CTA was performed in selected patients when clinically indicated using the scanner described earlier. Oral and/or intravenous metoprolol was administered as needed to decrease the patients' heart rate, with a goal heart rate of <60 beats/min. A timing bolus with 10 ml of iodinated contrast and subsequent sequential imaging and analysis of a single slice at the level of the left main coronary artery were used to determine the optimal imaging time. Iodinated contrast was injected with a triple-phase technique (contrast, contrast/saline mix, and saline) with the dose, mixture, and flow rate adjusted for the patients' BMI. The tube voltage and current were also adjusted for the patients' BMI. Images were obtained during a single breath-hold using prospective gating with imaging centered at 75% of the R-R interval and a slice thickness of 0.625 mm.

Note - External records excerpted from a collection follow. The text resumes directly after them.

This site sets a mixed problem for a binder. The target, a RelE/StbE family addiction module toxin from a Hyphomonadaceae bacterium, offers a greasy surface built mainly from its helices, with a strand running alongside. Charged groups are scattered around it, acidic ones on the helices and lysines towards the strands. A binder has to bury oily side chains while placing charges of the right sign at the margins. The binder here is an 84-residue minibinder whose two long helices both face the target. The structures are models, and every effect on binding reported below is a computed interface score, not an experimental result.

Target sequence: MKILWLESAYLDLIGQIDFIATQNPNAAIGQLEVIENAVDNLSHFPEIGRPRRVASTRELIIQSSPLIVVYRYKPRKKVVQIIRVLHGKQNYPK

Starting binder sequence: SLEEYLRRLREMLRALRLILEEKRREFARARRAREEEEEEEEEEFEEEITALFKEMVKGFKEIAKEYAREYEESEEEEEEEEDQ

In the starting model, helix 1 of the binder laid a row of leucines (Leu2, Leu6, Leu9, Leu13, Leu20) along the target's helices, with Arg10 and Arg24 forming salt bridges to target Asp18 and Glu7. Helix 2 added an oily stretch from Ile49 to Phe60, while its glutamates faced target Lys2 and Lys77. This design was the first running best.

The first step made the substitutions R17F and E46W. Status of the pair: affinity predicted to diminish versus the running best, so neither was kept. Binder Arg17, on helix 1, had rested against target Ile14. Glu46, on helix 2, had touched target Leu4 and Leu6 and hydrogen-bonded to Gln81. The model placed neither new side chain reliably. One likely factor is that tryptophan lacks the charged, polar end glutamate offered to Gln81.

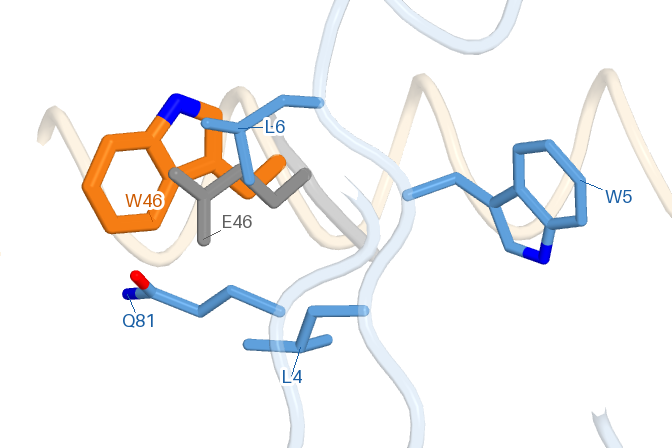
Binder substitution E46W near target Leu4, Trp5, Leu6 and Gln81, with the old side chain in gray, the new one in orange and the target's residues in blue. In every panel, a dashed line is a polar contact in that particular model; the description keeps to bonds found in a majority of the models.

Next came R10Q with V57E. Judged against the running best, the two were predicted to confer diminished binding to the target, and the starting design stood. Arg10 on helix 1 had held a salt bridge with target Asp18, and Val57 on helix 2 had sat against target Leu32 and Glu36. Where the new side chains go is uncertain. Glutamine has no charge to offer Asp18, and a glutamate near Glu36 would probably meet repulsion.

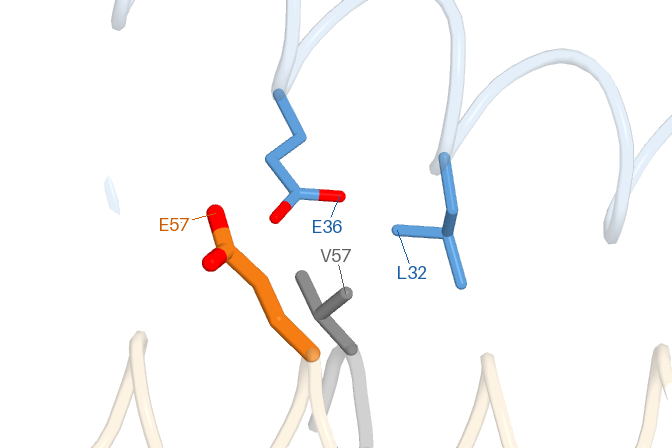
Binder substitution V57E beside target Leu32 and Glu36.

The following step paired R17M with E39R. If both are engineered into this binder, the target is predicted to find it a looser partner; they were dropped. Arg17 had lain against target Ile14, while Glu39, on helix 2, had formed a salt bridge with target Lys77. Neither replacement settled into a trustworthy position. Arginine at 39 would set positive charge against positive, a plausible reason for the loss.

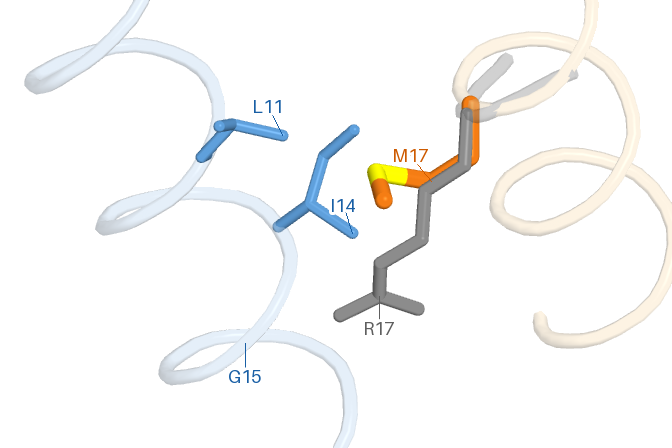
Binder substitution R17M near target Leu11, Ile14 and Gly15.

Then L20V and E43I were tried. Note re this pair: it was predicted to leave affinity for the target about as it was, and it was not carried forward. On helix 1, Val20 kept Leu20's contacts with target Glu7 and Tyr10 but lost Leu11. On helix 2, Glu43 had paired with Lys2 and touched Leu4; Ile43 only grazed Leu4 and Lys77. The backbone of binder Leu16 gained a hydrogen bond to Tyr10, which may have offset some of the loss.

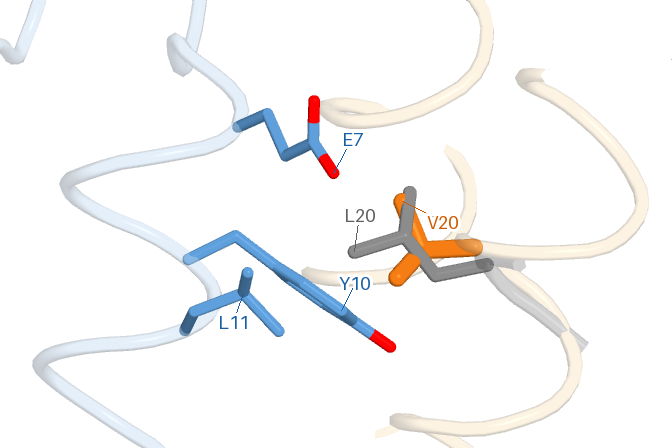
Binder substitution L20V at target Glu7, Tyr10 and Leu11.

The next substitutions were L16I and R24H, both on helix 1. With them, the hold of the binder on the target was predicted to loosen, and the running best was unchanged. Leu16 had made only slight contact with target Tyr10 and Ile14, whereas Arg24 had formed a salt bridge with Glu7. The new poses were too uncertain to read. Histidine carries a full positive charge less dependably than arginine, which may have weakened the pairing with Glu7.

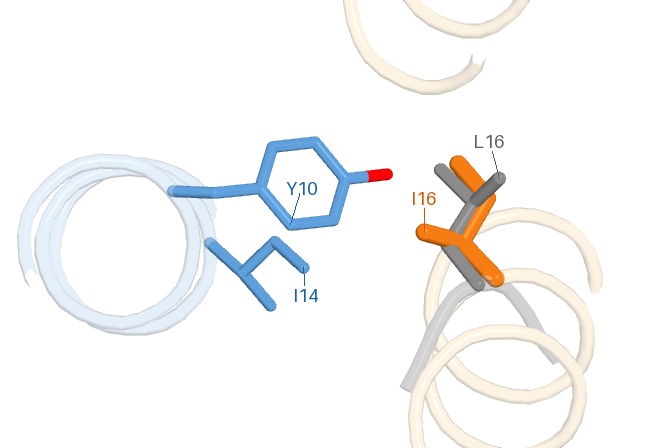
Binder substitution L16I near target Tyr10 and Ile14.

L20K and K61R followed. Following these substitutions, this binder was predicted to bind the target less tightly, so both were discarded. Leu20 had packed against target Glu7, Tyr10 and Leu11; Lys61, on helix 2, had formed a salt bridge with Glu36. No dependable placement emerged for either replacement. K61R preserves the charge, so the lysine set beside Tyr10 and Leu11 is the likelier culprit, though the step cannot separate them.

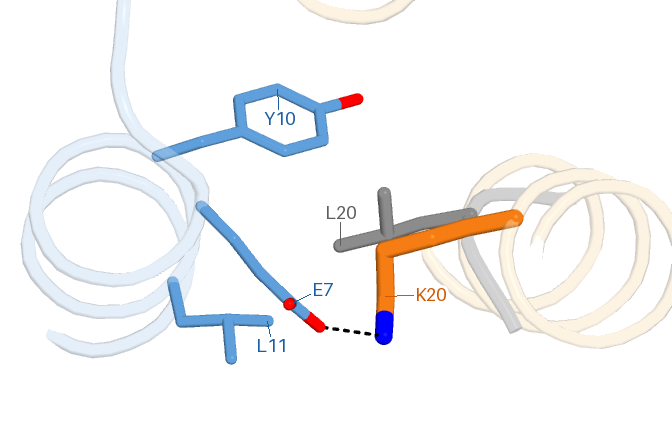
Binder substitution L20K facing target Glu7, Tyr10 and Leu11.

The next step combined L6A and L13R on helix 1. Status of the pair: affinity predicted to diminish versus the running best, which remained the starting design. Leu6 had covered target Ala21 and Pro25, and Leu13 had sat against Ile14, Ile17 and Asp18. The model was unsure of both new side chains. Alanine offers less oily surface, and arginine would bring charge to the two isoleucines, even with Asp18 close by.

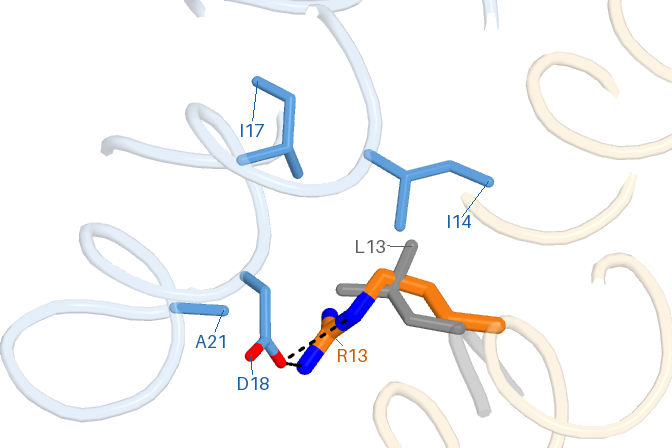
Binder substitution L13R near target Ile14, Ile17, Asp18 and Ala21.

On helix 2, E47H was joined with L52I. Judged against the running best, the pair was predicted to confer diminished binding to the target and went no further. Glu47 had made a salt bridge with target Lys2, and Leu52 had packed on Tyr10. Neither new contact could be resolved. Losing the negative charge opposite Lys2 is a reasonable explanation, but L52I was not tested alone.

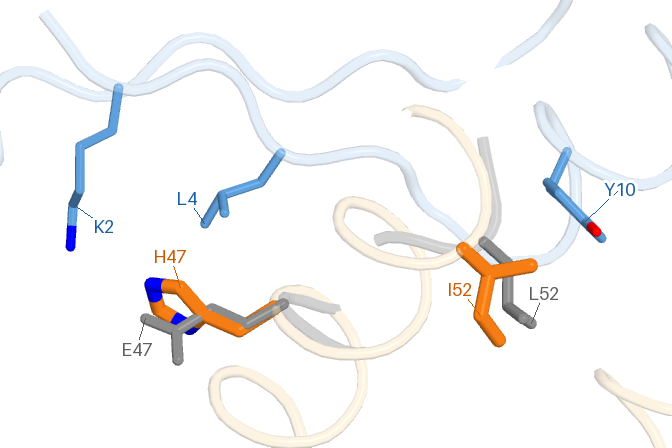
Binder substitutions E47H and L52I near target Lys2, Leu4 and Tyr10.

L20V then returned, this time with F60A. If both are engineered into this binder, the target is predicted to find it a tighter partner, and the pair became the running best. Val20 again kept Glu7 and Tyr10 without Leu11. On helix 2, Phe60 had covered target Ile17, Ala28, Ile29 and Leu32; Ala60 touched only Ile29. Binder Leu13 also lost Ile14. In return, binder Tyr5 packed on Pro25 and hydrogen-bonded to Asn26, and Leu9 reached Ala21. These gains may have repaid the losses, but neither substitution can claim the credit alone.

Images for CAC scoring were reconstructed using a 512 × 512 matrix and analyzed offline using a Ziostation workstation (Ziosoft, Inc., Redwood City, California). For each patient, the total coronary calcium volume was calculated using a minimum threshold of 147 HU, following the work of Nakazato et al. (17), to adjust for the lower tube energy, and a minimum volume of 2.5 mm3. For the 3 patients scanned using 120 kVp, the traditional 130-HU threshold was used (18). Regions of calcification of the coronary arteries were manually identified on the workstation, and the total volume of coronary calcification was calculated for each patient. Regions of coronary arteries with stents were excluded from scoring due to artifacts from the stents. CTA images were viewed, reconstructed, and analyzed using a Vitrea workstation (Vital Images, Inc., Minnetonka, Minnesota).
For each group of patients, medians and quartiles were calculated for all continuous parameters studied. Spearman rank order correlation was used to assess the correlation between continuous variables. For all tests, a 2-sided p value <0.05 was considered statistically significant.
Patients ranged in age from 10.3 to 59.8 years with a median age of 20.0 years. The median interval from the onset of KD to the time of imaging was 14.8 years. Of the 70 patients, 44 (63%) had no history of coronary dilation, 12 (17%) had a history of transient dilation, and 14 (20%) had aneurysms. Six patients (9%) had giant (≥8 mm in diameter) aneurysms (Table 1).
Diabetes mellitus, hypertension, and current smoking were each present in <10% of the patients. A history of hyperlipidemia was present in 16% of the patients, and 36% had a family history of early CAD. The majority (38 patients [54%]) had no risk factors for CAD, 23 (33%) had 1 risk factor, and 9 (13%) had ≥2 risk factors. Of the 38 patients with 1 coronary risk factor, 25 (66%) had a family history of early CAD. Five patients were receiving statin medications, and 2 patients were receiving niacin. Six of the patients were receiving systemic anticoagulation: 5 patients were on warfarin and 1 patient was on dabigatran.
CAC volume scores
Table 2 displays the CAC scores as a function of coronary artery status. No calcification was detected in any of the patients whose coronary artery internal diameter was always assessed as normal. Of the patients with transient coronary dilation, only 1 patient had calcification. For patients with aneurysms <8 mm in diameter and for those with giant aneurysms, a wide range of calcium scores was observed (see examples shown in Figs. 1B, 2, and 3)⇓⇓; scores ranged from zero to >8,000 mm3, indicative of severe calcification.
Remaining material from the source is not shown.